GOP Heavyweights Test New Attack Against Hillary Clinton

GOP Heavyweights Test New Attack Against Hillary Clinton
Hillary Rodham Clinton shakes hands with the crowd after campaigning for Democratic gubernatorial nominee Gina Raimondo, not pictured, at Rhode Island College in Providence, R.I., Friday Oct. 24, 2014. (AP Photo/Stew Milne)
Hillary Rodham Clinton shakes hands with the crowd after campaigning for Democratic gubernatorial nominee Gina Raimondo, not pictured, at Rhode Island College in Providence, R.I., Friday Oct. 24, 2014. (AP Photo/Stew Milne)

Prominent Republicans barnstorming the country ahead of next week's midterm elections are testing a new line of attack against Hillary Clinton, slamming the former secretary of state for her comment that businesses don’t create jobs.

Clinton quickly corrected herself on Monday, arguing that the "economy grows when businesses and entrepreneurs create good-paying jobs here in an America where workers and families are empowered to build from the bottom up and the middle out -- not when we hand out tax breaks for corporations that outsource jobs or stash their profits overseas."

But one quote was enough for Sen. Rand Paul (R-Ky.), who, like Clinton, has been making moves toward a future presidential run. "Hillary Clinton says, 'Well, businesses don't create jobs,'" the Kentucky Republican told a GOP audience on Tuesday. "Anybody believe that?"

Mitt Romney, who has notably refused to rule out another presidential run, also piled on. The former GOP presidential candidate jabbed a “certain leading Democrat" over the remark at a rally on behalf of Georgia Senate candidate David Perdue.

“I happen to know that businesses and corporations aren’t the only places that create jobs, I’m sure there a couple of other places somewhere, but in fact they do create jobs and David knows how to do that,” Romney said Wednesday.

If that sounds oddly familiar, it's because Romney attempted the same strategy against another leading Democrat. In 2012, the former governor of Massachusetts relentlessly hit President Barack Obama over his “You didn’t build that” quote, which Republicans took out of context. Like Clinton, Obama was making the case that businesses owe some of their success to the efforts of government and public investment.

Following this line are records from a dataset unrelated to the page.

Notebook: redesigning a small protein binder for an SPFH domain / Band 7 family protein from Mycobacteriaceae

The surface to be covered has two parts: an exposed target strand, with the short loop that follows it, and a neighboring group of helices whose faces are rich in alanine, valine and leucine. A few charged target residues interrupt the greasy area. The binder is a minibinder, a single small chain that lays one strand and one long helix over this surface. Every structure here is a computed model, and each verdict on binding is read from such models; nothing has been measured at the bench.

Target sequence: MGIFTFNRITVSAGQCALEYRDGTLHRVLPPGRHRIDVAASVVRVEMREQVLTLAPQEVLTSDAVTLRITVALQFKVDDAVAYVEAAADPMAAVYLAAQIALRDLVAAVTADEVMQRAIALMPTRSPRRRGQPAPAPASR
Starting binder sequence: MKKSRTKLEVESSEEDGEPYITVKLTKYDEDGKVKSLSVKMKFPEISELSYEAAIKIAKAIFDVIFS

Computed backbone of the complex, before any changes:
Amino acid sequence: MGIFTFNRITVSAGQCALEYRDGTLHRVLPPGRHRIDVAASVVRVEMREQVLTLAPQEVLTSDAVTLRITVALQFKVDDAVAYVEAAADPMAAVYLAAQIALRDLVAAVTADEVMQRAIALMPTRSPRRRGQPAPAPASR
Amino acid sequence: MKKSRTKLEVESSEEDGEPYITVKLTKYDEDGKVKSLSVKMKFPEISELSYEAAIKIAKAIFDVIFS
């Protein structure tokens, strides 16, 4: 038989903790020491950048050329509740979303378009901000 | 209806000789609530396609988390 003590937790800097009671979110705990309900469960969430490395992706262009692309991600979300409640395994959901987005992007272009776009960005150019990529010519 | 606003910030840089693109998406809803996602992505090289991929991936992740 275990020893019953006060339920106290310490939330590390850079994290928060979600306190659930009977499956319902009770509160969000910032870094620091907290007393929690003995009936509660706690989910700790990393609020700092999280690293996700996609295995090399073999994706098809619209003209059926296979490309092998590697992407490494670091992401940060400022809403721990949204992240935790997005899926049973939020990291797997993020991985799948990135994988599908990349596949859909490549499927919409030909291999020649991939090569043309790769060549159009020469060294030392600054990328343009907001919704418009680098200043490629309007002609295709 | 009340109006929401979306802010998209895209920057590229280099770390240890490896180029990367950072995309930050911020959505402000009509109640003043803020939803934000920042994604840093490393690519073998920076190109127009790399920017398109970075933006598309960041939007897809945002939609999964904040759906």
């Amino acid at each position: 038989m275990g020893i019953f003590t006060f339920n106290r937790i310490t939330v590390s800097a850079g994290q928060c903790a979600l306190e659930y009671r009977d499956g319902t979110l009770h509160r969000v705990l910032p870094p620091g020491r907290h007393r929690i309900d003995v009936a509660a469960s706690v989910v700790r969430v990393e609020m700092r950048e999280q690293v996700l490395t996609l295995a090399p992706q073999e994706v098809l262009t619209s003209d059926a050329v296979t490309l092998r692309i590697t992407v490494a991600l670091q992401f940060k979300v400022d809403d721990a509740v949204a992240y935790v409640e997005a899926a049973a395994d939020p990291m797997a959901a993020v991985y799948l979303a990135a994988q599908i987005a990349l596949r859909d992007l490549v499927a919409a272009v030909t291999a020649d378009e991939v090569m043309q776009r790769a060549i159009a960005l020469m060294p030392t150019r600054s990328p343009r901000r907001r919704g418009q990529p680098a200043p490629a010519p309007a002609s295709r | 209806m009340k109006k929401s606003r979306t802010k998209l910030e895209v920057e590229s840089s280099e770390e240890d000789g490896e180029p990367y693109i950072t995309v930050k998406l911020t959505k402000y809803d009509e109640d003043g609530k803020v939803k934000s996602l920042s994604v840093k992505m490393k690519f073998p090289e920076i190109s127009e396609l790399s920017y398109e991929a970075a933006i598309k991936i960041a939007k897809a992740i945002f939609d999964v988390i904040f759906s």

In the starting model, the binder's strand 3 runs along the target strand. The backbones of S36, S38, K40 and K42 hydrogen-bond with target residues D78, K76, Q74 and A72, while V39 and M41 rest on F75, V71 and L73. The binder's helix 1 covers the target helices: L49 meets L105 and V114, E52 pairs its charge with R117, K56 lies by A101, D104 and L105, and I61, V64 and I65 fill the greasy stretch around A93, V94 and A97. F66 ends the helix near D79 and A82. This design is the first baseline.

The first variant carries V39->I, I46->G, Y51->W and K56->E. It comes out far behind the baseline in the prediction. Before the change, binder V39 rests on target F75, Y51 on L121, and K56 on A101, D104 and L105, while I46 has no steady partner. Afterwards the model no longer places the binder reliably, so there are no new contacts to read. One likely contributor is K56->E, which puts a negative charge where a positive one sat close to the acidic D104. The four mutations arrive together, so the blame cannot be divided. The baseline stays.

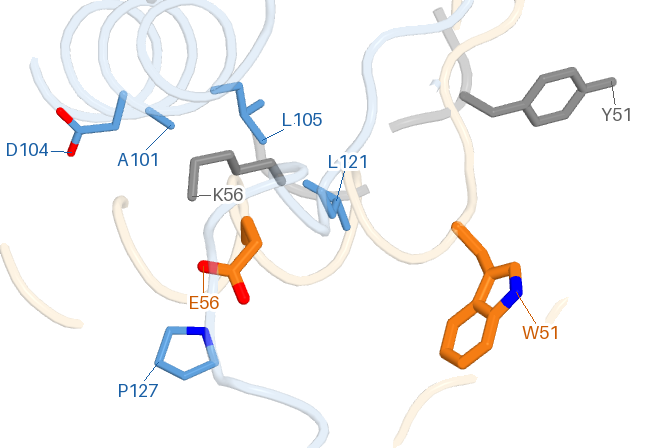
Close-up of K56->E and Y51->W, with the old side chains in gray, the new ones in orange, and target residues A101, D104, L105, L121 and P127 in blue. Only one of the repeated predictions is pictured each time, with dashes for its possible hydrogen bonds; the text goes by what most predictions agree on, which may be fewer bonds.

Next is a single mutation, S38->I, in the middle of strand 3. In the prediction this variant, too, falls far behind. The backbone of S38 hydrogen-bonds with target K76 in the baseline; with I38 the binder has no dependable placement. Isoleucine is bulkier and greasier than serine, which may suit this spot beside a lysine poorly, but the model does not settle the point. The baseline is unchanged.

Former Florida Gov. Jeb Bush (R), who is also said to be weighing a run for president, became the latest Republican to join the fray on Wednesday.

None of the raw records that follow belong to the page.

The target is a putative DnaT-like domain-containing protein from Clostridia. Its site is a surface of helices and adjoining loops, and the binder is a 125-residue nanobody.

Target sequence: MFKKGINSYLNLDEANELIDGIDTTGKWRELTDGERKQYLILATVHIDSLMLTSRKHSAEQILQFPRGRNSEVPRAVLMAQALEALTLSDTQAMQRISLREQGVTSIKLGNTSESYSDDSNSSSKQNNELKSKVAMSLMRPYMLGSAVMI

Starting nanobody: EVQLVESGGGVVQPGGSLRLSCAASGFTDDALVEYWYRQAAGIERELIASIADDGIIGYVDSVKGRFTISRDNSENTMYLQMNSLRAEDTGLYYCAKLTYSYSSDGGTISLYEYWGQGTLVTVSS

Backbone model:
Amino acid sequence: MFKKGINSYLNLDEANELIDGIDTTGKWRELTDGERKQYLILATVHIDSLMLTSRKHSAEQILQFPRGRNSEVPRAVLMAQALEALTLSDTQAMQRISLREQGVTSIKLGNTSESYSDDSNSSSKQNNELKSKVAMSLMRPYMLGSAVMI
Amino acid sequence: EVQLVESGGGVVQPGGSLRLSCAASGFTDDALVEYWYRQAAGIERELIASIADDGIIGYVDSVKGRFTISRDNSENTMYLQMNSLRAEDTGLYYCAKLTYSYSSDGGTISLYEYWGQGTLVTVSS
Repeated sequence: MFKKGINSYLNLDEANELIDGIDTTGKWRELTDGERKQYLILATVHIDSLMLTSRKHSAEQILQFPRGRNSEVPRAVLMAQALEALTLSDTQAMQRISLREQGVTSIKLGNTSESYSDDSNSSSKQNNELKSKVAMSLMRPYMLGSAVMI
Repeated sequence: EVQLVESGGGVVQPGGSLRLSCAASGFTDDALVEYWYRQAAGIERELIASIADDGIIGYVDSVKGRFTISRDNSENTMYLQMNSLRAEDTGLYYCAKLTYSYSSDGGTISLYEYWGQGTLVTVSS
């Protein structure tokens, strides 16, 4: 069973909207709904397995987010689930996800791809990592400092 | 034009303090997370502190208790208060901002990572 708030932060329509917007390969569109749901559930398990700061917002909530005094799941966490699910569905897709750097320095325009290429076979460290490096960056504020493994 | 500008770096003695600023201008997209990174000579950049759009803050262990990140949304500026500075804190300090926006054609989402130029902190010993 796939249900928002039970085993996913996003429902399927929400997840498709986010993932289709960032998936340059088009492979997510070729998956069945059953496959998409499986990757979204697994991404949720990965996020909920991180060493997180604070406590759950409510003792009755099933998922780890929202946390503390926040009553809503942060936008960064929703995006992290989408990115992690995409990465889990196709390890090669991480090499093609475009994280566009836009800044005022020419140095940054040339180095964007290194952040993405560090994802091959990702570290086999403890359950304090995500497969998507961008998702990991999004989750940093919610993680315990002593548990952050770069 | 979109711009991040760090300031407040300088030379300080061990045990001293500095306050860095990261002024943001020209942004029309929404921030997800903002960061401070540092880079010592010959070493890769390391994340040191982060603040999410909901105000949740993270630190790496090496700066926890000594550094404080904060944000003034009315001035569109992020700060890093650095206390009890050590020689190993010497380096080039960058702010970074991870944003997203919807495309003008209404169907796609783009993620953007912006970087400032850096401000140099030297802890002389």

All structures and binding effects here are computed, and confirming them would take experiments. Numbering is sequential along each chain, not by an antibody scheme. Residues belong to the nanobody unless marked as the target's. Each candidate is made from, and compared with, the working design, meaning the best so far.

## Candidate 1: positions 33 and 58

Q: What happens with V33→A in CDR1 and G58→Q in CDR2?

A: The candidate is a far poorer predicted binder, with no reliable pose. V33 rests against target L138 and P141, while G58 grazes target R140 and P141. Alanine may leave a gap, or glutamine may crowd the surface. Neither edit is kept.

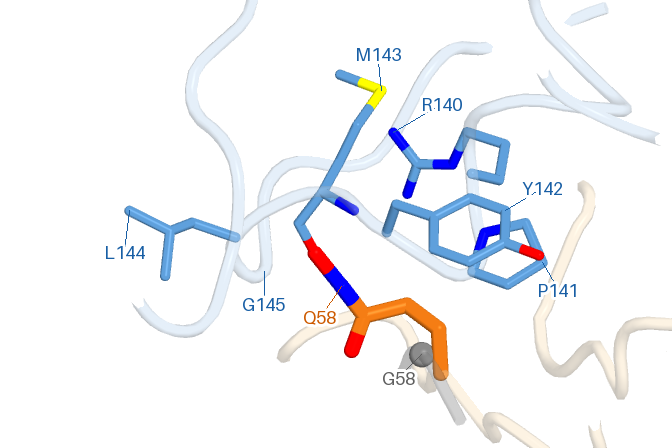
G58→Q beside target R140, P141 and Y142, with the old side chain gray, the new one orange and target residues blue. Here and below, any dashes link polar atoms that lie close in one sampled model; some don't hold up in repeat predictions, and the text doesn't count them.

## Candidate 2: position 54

“This last week I saw something that was breathtaking, a candidate -- a former secretary of state who was campaigning in Massachusetts -- where she said that, ‘Don’t let them tell you that businesses create jobs,’” Bush said in Colorado, according to the Associated Press. “Well, the problem in America today is that not enough jobs are being created [but] they are created by business.”

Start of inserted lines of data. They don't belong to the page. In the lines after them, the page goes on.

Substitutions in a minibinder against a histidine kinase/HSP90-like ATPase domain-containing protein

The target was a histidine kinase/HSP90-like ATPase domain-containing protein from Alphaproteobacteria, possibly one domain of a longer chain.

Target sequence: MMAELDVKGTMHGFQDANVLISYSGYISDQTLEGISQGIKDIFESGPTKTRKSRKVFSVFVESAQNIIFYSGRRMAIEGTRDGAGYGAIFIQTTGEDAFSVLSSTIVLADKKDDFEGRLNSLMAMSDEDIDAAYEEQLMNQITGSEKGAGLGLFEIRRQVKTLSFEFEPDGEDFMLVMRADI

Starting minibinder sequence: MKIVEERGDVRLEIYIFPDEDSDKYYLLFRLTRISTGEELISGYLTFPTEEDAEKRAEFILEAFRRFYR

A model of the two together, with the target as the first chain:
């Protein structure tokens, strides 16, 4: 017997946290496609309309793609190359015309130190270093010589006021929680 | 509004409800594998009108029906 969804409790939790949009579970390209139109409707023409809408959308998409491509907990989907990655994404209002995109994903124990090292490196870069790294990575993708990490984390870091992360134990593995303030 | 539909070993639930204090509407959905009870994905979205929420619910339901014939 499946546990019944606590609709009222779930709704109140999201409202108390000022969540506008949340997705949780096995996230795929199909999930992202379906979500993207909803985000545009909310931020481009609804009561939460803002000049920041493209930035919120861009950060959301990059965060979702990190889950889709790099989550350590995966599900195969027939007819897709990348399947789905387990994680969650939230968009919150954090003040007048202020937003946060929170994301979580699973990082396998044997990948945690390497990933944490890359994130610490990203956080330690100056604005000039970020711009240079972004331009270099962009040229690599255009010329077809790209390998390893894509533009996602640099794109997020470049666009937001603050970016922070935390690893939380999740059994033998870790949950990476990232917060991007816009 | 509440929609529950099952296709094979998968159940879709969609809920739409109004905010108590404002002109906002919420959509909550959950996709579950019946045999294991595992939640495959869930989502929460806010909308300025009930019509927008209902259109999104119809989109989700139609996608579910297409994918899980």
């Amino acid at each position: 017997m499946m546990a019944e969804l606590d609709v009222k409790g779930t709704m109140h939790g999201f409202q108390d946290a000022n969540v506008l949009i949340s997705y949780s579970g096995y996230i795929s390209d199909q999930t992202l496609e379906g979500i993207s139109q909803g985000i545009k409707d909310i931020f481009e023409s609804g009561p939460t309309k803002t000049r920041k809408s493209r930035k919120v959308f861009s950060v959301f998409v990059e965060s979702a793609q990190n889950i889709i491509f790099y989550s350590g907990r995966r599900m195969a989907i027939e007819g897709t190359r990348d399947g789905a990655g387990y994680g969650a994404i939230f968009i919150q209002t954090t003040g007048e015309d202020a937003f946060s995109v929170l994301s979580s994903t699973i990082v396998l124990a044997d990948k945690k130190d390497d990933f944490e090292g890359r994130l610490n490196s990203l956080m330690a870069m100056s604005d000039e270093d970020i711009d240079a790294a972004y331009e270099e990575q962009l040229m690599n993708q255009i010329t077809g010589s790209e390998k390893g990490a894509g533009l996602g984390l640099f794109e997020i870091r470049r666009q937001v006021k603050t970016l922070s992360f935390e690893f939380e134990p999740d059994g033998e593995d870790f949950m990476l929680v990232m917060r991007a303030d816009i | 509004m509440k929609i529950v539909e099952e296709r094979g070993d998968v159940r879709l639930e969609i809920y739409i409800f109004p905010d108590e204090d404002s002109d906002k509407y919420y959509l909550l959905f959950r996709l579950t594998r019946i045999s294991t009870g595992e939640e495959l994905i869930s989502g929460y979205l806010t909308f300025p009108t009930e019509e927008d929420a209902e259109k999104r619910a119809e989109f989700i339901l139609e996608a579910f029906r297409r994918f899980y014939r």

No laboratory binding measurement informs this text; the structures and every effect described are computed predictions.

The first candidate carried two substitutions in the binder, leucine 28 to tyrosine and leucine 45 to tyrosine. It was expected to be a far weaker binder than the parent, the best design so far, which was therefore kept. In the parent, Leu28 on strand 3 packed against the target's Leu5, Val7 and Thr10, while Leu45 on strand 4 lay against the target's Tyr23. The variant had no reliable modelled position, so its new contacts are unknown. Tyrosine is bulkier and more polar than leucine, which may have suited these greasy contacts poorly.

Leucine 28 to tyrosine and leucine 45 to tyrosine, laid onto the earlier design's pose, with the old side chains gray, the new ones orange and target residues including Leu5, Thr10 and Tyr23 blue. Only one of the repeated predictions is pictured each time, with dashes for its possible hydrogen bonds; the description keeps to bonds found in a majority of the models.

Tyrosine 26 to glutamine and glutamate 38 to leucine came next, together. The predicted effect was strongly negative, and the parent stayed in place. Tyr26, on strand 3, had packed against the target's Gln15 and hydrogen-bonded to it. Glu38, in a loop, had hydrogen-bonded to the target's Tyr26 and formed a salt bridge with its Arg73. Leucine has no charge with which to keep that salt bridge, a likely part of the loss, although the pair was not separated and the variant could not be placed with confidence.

It's not clear yet whether the new line of attack against Clinton is simply an offering of red meat meant to excite the conservative base or a sign of things yet to come. Republicans have struggled to build a singular narrative against the Democrat, and this may be just one more attempt -- after the Benghazi terror attacks, her large speaking fees, among others -- to do so. It's easy to envision the quote in Republican attack ads should Clinton decide to run for president in 2016, as she is widely expected to do. But the strategy failed to register with the public in 2012, even after Republicans featured Obama's line prominently in their nominating convention.